Corey Colehour

Profile
- Position: Quarterback

Personal information
- Born: September 2, 1945 (age 80) Minneapolis, Minnesota, U.S.
- Listed height: 6 ft 3 in (1.91 m)
- Listed weight: 210 lb (95 kg)

Career information
- High school: Southwest (Minneapolis)
- College: North Dakota
- NFL draft: 1967: 7th round, 162nd overall pick

Career history
- Atlanta Falcons (1967–1968)*; Edmonton Eskimos (1968–1969); Denver Broncos (1970)*;
- * Offseason or practice squad member only

Awards and highlights
- 2× All-North Central Conference (1965, 1966);

Career CFL statistics
- Comp-Att: 182–330
- Passing yards: 2,256
- TD–INT: 10–20
- Rushing yards: 82
- Rushing touchdowns: 6

= Corey Colehour =

American gridiron football player (born 1945)
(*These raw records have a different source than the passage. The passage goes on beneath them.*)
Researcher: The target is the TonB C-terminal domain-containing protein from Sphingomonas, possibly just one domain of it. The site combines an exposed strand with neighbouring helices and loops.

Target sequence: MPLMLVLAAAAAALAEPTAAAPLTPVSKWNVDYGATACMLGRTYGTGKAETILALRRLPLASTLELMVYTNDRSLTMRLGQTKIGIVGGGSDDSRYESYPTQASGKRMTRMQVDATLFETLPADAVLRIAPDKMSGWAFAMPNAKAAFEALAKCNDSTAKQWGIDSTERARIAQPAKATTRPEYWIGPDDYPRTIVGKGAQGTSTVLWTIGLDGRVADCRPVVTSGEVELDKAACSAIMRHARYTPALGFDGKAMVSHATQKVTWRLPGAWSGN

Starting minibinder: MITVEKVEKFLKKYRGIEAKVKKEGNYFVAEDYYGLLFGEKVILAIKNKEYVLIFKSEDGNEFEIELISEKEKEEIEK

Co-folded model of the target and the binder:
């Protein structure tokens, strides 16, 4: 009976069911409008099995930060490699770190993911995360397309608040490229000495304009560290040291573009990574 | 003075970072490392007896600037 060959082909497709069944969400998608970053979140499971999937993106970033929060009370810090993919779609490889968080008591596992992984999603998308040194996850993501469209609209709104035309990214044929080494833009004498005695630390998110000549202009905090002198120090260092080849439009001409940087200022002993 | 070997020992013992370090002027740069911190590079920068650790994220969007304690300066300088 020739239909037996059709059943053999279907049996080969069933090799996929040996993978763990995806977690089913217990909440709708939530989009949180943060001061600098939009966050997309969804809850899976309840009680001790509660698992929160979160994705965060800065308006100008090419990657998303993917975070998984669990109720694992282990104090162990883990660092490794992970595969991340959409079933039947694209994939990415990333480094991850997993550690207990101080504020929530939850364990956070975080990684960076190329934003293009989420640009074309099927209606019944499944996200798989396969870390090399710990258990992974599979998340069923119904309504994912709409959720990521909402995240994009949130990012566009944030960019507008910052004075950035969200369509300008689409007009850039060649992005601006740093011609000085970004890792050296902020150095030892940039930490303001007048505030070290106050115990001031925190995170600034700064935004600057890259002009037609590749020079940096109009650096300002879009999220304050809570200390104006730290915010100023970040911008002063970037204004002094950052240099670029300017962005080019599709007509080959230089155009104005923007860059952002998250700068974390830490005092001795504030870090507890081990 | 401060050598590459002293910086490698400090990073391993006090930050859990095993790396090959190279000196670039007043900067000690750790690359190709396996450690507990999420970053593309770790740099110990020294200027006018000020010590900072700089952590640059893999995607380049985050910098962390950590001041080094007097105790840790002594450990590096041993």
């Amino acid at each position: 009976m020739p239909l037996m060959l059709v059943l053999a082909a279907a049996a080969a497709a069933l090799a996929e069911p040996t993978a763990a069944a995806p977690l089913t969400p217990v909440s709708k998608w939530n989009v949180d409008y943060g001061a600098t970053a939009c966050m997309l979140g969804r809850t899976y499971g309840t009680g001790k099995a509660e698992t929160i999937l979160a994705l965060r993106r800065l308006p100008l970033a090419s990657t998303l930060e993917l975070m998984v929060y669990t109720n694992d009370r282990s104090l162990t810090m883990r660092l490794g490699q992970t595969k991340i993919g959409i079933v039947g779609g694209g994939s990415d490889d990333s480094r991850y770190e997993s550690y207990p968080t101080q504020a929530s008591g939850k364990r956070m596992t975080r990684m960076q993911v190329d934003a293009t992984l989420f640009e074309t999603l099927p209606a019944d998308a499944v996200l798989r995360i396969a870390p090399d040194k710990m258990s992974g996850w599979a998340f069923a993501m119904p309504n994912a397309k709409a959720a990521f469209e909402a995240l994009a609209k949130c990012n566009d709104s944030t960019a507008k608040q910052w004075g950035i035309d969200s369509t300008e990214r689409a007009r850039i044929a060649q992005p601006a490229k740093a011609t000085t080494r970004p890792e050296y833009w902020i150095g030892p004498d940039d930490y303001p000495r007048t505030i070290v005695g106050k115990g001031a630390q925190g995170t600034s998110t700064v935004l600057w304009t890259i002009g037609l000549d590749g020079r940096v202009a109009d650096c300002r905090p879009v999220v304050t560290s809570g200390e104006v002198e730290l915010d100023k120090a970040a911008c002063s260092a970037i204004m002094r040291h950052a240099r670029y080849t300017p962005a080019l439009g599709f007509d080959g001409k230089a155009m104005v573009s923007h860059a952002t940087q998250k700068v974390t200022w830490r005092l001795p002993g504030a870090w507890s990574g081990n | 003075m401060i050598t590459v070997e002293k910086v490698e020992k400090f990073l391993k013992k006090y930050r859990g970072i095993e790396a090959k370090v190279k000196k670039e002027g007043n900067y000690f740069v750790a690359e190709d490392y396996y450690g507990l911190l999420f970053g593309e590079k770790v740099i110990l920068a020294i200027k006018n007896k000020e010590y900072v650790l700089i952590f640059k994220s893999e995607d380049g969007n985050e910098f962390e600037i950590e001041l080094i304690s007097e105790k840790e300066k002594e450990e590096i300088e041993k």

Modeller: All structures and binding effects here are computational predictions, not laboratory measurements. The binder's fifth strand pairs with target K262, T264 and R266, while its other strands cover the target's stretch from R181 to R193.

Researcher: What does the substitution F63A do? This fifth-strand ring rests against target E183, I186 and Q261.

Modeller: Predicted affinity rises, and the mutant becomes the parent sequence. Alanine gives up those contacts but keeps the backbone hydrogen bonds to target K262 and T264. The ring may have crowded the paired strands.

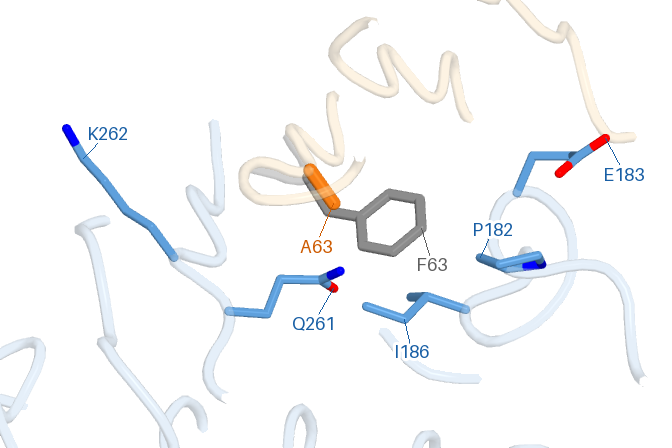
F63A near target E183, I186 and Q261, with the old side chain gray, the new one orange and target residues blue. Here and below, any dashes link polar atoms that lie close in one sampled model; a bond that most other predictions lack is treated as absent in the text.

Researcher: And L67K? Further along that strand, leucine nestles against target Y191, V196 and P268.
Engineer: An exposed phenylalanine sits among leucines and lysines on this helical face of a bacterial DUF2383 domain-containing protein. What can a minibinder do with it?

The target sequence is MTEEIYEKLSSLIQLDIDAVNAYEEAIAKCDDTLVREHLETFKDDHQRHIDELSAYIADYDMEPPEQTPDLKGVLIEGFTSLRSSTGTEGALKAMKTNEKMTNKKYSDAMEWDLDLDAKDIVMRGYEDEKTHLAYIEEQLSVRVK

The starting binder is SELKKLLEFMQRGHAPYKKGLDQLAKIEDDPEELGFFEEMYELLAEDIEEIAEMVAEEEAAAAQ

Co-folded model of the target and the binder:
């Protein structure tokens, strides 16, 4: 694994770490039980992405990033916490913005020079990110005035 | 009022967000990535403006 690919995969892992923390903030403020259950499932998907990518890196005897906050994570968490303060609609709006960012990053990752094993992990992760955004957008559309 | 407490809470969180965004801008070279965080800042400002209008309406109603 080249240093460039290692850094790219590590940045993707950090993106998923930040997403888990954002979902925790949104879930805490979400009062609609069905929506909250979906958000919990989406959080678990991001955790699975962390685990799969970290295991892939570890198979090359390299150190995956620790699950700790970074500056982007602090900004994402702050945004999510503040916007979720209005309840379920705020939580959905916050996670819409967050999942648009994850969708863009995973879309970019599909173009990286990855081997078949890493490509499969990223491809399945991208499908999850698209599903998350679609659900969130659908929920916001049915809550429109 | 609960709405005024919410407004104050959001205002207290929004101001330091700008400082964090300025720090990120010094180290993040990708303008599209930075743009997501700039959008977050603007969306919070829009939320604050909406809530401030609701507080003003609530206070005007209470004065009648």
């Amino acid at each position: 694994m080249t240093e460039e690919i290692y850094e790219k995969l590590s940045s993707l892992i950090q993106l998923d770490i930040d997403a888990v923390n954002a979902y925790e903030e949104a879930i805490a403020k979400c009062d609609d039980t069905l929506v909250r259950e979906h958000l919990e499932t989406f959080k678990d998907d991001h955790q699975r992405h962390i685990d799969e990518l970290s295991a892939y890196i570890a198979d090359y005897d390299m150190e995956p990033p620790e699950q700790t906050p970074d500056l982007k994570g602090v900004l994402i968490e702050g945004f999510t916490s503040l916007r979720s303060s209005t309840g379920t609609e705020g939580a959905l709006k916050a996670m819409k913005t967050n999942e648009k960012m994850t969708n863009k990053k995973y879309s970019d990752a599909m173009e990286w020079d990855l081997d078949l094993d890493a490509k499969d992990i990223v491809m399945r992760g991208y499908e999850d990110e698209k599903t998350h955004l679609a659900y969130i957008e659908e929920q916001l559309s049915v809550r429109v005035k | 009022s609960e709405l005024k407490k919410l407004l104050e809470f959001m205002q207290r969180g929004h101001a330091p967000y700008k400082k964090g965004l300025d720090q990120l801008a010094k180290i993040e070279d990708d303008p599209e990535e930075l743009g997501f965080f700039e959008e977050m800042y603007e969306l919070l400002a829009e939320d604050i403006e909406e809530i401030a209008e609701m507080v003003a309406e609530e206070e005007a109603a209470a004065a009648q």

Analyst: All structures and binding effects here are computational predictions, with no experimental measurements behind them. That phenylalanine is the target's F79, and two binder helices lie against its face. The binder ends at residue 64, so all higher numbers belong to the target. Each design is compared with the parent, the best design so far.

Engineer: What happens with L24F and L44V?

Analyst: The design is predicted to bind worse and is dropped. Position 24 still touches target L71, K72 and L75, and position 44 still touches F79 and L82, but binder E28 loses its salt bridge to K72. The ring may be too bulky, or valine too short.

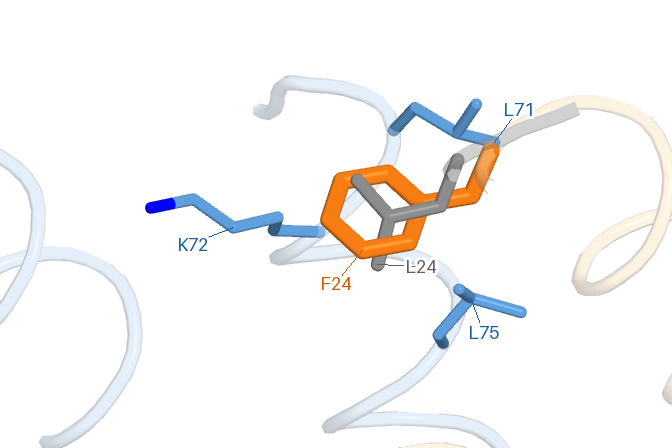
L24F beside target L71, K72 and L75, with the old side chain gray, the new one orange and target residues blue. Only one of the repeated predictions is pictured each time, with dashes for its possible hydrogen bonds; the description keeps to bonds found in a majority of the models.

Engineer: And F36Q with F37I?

Corey Colehour (born September 2, 1945) is an American former professional football player who was a quarterback in the Canadian Football League (CFL). He played college football for the North Dakota Fighting Hawks.

==Early life==
Colehour was born and grew up in Minneapolis, Minnesota and attended Southwest High School, where he played football and basketball. As a senior he was named the MVP of the Minneapolis City Conference in basketball.

==College career==
Colehour was a three-year starter at North Dakota. He was named All-North Central Conference (NCC) as junior. Colehour was again named All-NCC and the conference MVP as a senior after passing for 2,175 yards and 19 touchdowns. He was named the MVP of the 1966 Pecan Bowl after passing for 274 yards and four touchdowns in a 42–24 win over Parsons College. Over the course of his collegiate career, Colehour completed 312 of 581 pass attempts for 4,520 yards with 36 touchdown passes. He was inducted into the North Dakota's Athletic Hall of Fame in 1983.

==Professional career==
Colehour was selected 162nd overall by the Atlanta Falcons in the seventh round of the 1967 NFL/AFL draft. He spent 1967 on the Falcons' practice squad and was cut during training camp in 1968. Colehour was signed by the Edmonton Eskimos of the Canadian Football League (CFL) for the rest of the team's season. He led the Eskimos with 1,947 passing yards in 1969. Colehour was released by Edmonton on July 27, 1970, during final roster cuts. He was signed as a running back by the Denver Broncos on August 3, 1970, but was cut seven days later.